Aminotransferases (ALT, AST) are serum hepatic biomarkers that are significantly altered during liver damage (29). Elevated AST and ALT indicate damage to the hepatocellular plasma membrane and are considered good markers for liver injury, inflammation, and necrosis. Our findings showed that crocin administration prevented APAP-induced liver histopathological changes as evidenced by H&E staining and reduction in AST and AST levels.
Many studies support the protective role of crocin against oxidative stress-induced deleterious cellular consequences. The results of a study by Lari et al. in 2015 showed that 20 mg/kg crocin reduced the toxic effects of diazocin on the liver of rats (11). Another study by Salahshoor et al. in 2016 found that crocin (25.5, 25, 50 mg/kg) alleviated morphine-induced liver damage in mice (21). Also, Afolabi et al. in 2016 showed that crocin at the doses of 20 and 40 mg/kg decreased 5-FU-induced liver damage in rats (44).
It seems that crocin treatment can reverse elevated liver enzymes and the antioxidant balance to near-normal by decreasing lipid peroxidation, scavenging ROS, and enhancing cellular antioxidant enzymes and GSH content. Furthermore, crocin protective effects may be due to its role in parenchymal cell regeneration in the liver, protecting membrane integrity and thereby decreasing enzyme leakage.

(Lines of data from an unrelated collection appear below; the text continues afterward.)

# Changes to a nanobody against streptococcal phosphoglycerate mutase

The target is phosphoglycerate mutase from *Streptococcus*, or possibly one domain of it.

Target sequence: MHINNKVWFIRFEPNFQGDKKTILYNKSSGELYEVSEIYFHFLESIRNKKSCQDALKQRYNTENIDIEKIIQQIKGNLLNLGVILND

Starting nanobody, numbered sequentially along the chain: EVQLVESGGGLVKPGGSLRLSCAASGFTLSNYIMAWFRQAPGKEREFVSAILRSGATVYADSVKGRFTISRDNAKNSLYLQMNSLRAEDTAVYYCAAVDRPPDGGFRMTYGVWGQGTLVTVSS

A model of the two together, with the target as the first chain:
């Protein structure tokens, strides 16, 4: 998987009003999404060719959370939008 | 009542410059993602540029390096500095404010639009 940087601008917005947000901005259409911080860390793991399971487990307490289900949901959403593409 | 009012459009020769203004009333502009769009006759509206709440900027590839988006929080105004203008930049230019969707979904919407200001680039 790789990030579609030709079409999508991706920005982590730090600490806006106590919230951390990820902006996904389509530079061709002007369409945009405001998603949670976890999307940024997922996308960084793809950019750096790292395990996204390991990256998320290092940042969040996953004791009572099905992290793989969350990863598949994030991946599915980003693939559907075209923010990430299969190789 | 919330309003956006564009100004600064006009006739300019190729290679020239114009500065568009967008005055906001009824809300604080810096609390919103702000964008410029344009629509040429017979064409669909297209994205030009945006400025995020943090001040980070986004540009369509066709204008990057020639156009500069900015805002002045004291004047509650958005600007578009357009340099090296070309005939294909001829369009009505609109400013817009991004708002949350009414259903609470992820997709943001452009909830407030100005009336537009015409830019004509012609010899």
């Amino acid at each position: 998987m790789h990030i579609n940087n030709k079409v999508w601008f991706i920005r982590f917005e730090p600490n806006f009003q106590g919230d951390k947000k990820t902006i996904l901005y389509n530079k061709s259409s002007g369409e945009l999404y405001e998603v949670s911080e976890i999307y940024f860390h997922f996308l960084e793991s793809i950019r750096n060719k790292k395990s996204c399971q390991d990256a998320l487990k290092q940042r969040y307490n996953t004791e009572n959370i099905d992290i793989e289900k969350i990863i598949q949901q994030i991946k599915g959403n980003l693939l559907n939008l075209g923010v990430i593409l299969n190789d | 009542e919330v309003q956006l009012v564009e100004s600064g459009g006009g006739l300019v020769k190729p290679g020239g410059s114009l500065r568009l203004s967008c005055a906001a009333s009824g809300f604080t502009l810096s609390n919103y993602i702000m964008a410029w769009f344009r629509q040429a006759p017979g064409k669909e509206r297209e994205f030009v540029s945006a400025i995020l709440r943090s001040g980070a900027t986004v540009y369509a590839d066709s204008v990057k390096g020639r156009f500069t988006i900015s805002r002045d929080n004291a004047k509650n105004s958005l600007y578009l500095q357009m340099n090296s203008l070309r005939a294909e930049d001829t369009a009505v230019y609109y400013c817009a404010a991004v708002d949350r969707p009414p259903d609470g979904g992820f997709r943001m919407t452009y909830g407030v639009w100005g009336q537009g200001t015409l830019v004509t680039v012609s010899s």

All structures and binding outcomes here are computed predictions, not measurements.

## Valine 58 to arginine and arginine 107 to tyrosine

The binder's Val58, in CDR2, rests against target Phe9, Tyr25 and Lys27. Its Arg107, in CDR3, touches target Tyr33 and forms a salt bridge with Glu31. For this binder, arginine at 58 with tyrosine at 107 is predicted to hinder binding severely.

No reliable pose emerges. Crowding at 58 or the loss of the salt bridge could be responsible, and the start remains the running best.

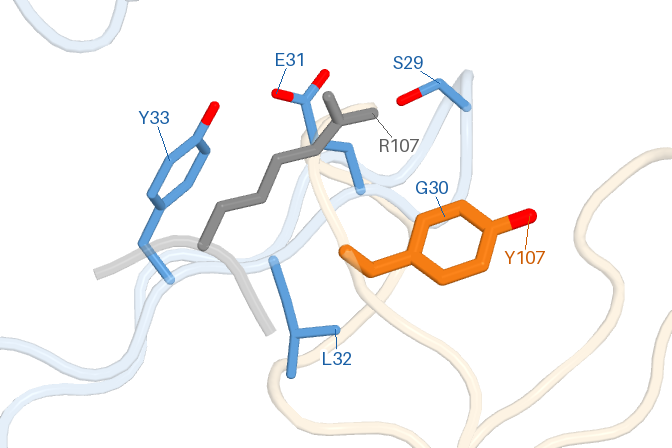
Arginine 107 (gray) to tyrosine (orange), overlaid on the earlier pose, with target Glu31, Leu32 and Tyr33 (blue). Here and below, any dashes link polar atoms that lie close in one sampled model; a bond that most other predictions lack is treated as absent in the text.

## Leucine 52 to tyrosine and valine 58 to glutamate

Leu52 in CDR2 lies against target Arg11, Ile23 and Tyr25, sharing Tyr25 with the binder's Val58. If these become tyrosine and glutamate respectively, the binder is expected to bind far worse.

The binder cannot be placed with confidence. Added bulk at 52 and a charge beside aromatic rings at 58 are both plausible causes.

So, the hepatoprotective activity of crocin can root in a variety of actions, including the modulation of ROS production and the antioxidant status and blocking the metabolic activation of carcinogens (45).
4.1. Conclusions
We here showed that, in line with previous studies, APAP caused damage to the liver tissue through boosting oxidative stress. Our biochemical and pathological findings indicated that crocin had dose-dependent protective effects against APAP-induced liver toxicity in Swiss albino male mice, mainly through antioxidant effects. It seems that this substance can be used as a complementary drug with NAC; further studies are needed to confirm our results.